How, then, does one write a story about fathers and sons when fatherhood is questioned or nonexistent and all the stories that could be told would seem the most trite and obvious? Throughout “Someone Like Us,” one can sense Mengestu’s determination to avoid falling into familiar immigrant narrative tropes. Samuel’s experience with racism is maddening but far from cataclysmic; Mamush shares little about his family’s past in war-torn Ethiopia, and even less about Samuel’s time in prison. For him, it’s impossible to write straightforward reportage: Mamush irritably recalls an editor who sent back a story, saying that what he had sent had “nothing to do with the story I was supposed to write. Where’s the portrait? What’s the conflict? And why should people care?”

The kind of anti-characterization Mengestu plays with here is risky. Rather than simply feeling dissociated, Mamush seeks out a lack of distinctive features. (“You’re like a doughnut,” a friend tells him. “There’s a hole in the middle, where there should be something solid.”) Rather than becoming a tragic, mysterious father figure, Samuel might end up being simply a bundle of confusions that resist interpretation: Schrödinger’s father.

But Mengestu’s solution is ingenious: he turns the drive to create a coherent story into a kind of character in itself, revealing how desperate we are to invent narratives out of scattered fragments. In the final chapters, Mengestu invents a kind of fantasy out of this instinct, constructing an imaginary story about Samuel from the available evidence, shaped by Mamush’s own uncertain yearnings.

In the process, Mengestu manages to do both: he tells a story about immigrants and critiques it at the same time. He encapsulates the feelings of loss and detachment that Mamush grapples with, while also acknowledging that there is no clear path from point A to point B. In that sense, he is his father’s son: Mamush is a traveling journalist and Samuel was a taxi driver. Quietly moving, this novel captures the uncertainty that comes with homelessness and rootlessness.

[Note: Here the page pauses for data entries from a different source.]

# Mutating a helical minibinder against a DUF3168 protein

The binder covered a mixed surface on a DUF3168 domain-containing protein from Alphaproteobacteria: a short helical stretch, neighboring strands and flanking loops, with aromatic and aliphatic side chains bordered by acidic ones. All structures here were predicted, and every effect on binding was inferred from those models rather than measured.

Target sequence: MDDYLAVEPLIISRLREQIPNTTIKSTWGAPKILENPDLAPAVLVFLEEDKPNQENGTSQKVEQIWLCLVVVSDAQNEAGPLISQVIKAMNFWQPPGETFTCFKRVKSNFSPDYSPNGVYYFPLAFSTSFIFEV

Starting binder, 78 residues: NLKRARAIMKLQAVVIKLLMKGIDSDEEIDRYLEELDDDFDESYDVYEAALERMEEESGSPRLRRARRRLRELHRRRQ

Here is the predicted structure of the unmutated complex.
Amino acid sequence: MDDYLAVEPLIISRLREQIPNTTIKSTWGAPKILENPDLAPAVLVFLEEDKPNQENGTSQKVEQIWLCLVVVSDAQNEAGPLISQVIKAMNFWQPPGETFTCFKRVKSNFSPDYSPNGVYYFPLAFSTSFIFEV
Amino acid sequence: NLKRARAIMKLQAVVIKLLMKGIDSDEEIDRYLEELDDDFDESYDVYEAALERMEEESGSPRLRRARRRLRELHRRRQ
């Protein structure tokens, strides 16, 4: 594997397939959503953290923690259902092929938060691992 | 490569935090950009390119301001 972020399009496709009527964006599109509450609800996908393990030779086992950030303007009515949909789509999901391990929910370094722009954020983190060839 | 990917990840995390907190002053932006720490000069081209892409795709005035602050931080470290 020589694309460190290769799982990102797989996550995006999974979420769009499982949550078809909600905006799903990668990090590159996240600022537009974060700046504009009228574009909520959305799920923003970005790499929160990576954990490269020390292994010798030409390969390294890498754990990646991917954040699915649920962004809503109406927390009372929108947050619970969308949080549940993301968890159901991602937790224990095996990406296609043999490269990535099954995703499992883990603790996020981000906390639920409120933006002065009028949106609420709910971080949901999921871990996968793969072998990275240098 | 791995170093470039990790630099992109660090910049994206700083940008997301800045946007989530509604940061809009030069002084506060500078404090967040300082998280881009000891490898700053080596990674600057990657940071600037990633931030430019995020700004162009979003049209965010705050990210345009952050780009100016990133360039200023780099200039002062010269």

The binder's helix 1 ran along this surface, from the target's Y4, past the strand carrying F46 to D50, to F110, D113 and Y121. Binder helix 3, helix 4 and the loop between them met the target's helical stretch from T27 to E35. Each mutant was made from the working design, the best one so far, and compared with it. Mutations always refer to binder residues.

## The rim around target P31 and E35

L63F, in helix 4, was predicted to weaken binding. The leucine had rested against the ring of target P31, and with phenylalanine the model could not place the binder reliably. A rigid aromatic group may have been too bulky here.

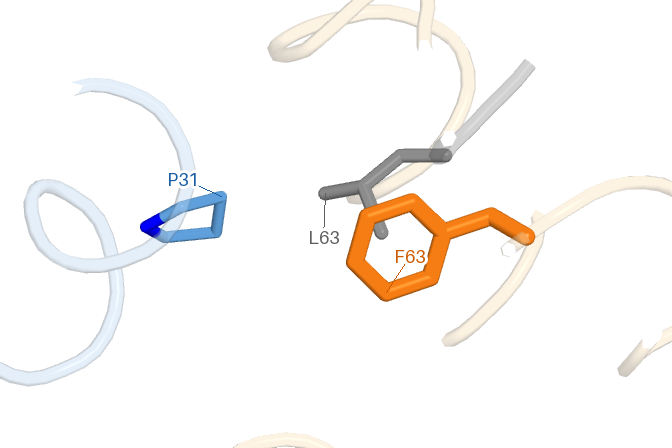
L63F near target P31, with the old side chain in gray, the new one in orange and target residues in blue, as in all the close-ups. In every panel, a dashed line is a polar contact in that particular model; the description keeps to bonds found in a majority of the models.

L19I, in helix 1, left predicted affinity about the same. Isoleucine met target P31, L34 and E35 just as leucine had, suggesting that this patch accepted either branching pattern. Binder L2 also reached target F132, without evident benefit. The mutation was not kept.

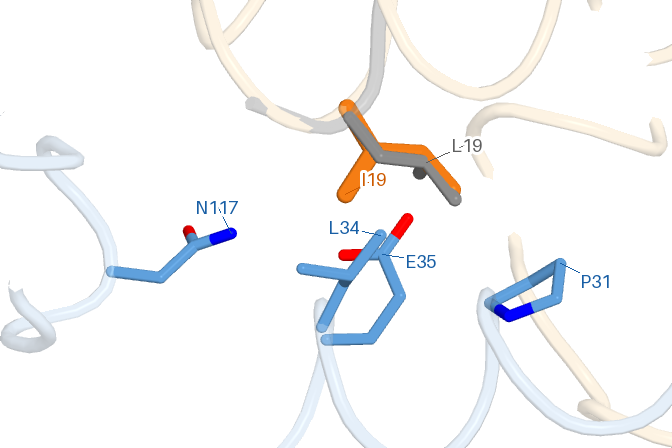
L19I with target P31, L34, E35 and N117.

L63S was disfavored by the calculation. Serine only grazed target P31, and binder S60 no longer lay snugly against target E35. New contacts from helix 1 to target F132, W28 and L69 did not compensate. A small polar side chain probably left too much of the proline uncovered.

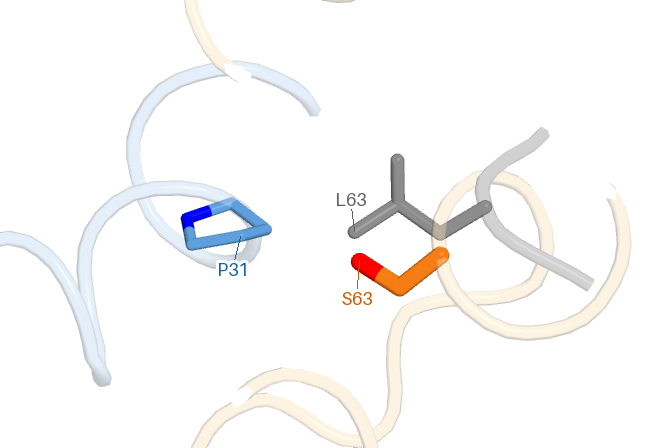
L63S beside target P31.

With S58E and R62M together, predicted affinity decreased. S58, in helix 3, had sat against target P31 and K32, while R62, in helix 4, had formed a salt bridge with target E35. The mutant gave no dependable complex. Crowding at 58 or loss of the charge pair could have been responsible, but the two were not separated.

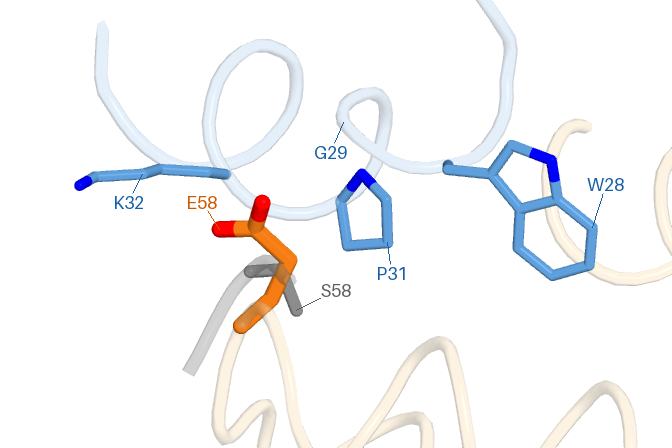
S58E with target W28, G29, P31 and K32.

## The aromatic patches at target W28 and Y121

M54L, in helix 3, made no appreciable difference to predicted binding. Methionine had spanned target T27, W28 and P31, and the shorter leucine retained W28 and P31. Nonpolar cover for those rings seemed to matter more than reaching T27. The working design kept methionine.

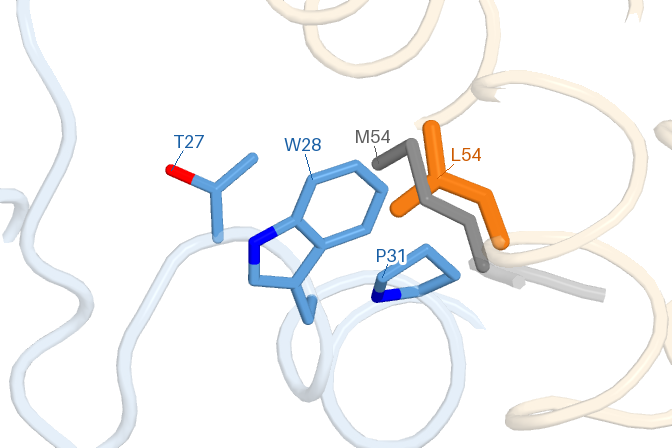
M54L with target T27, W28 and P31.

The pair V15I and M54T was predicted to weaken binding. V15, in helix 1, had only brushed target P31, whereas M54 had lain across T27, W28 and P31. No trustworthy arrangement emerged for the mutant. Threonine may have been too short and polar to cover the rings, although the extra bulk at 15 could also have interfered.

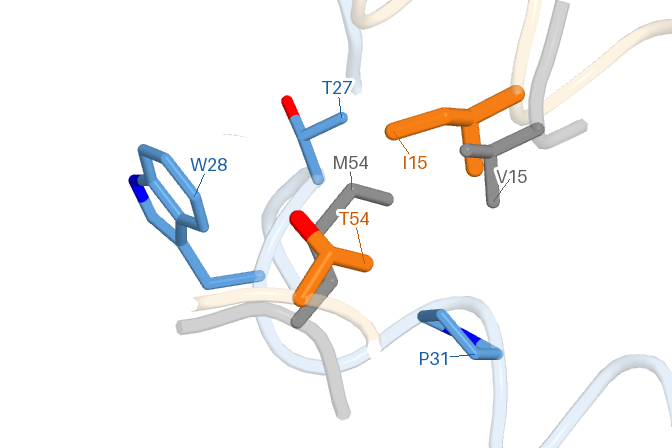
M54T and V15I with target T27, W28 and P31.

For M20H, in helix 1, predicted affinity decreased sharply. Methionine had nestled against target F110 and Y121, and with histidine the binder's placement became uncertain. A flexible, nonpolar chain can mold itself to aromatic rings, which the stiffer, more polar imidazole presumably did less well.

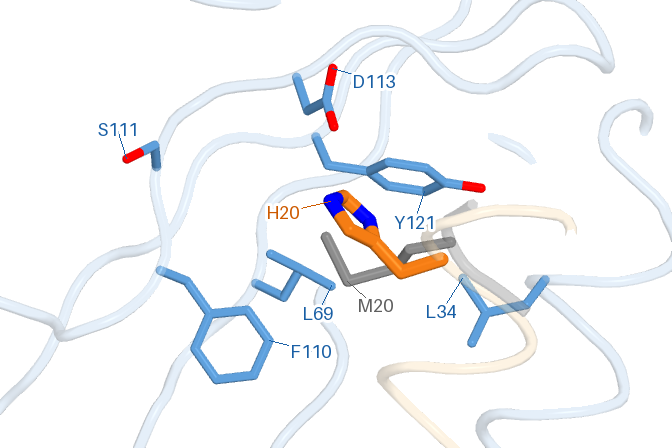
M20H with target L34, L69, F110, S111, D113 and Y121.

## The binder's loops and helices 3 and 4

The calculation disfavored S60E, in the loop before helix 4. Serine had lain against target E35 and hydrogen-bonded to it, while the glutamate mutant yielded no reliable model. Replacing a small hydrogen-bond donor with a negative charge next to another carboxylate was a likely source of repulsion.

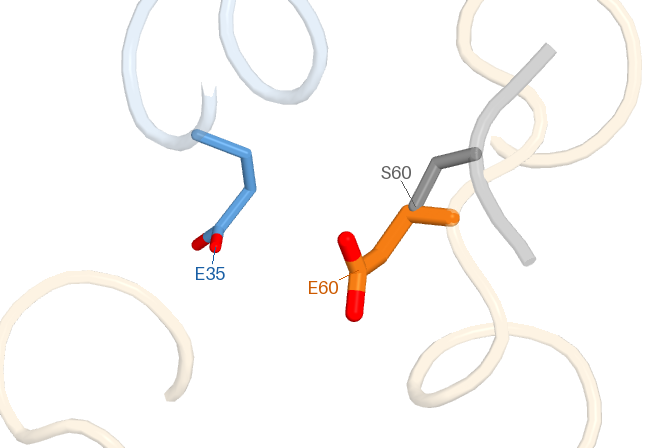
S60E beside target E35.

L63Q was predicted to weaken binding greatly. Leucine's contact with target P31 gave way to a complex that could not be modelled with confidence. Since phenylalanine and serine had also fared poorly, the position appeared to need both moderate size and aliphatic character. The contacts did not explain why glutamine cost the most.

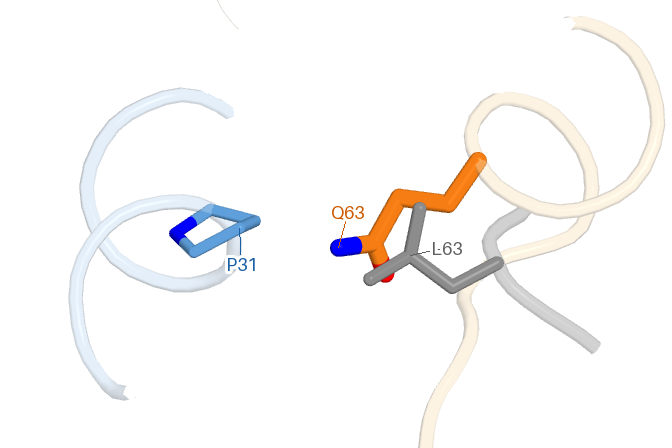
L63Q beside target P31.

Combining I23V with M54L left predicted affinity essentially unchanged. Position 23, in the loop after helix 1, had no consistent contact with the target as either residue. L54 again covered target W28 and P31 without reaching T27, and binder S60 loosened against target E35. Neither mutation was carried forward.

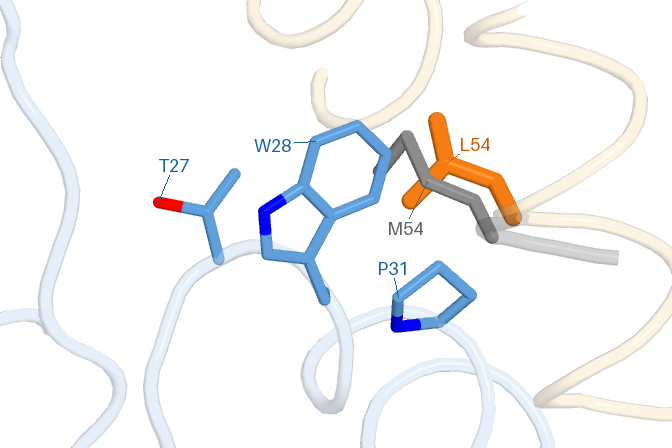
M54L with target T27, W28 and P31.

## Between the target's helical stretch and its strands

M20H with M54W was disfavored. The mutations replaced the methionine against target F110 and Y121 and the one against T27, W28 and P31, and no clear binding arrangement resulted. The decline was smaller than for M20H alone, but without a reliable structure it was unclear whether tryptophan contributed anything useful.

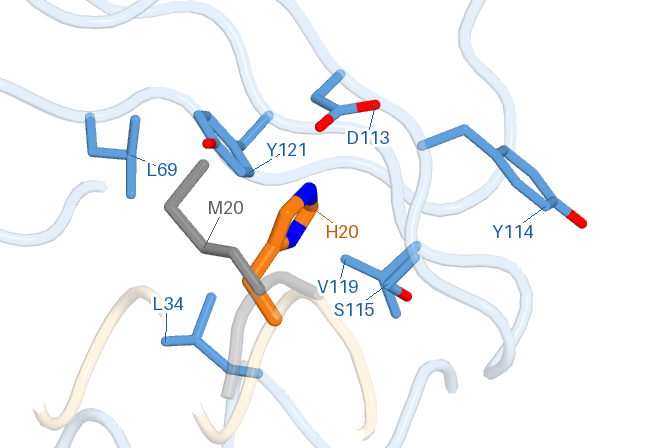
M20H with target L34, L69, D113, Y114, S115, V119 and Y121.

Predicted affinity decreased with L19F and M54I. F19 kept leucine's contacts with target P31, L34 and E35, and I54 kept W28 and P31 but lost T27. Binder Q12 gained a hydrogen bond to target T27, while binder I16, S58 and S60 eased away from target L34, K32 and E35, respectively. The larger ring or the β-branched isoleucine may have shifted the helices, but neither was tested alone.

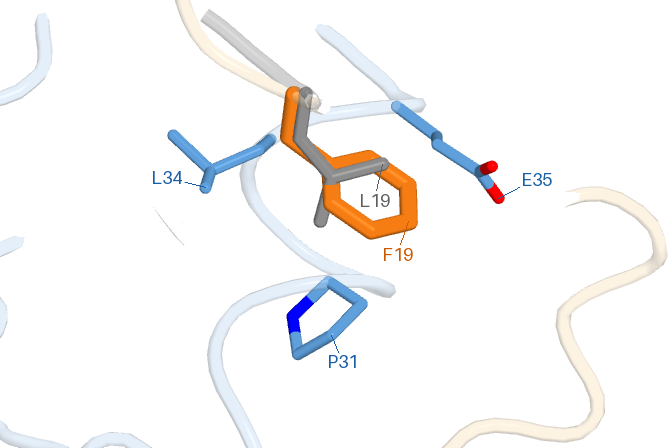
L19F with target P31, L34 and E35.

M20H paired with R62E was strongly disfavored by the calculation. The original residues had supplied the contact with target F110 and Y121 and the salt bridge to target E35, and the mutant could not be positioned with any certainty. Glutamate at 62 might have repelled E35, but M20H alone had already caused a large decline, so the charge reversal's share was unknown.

At one point, Mamush describes his ambition to write a story “about a group of people in one place at one time, who move to another place at another time for a hundred different reasons that we can never explain and can never fully understand… There is no plot.” It seems like an impossible task, but in Mengestu’s hands, plotlessness and incomprehension never seemed so essential to getting the story right.

Mark Athitakis is a Phoenix writer and author of “The New Midwest.”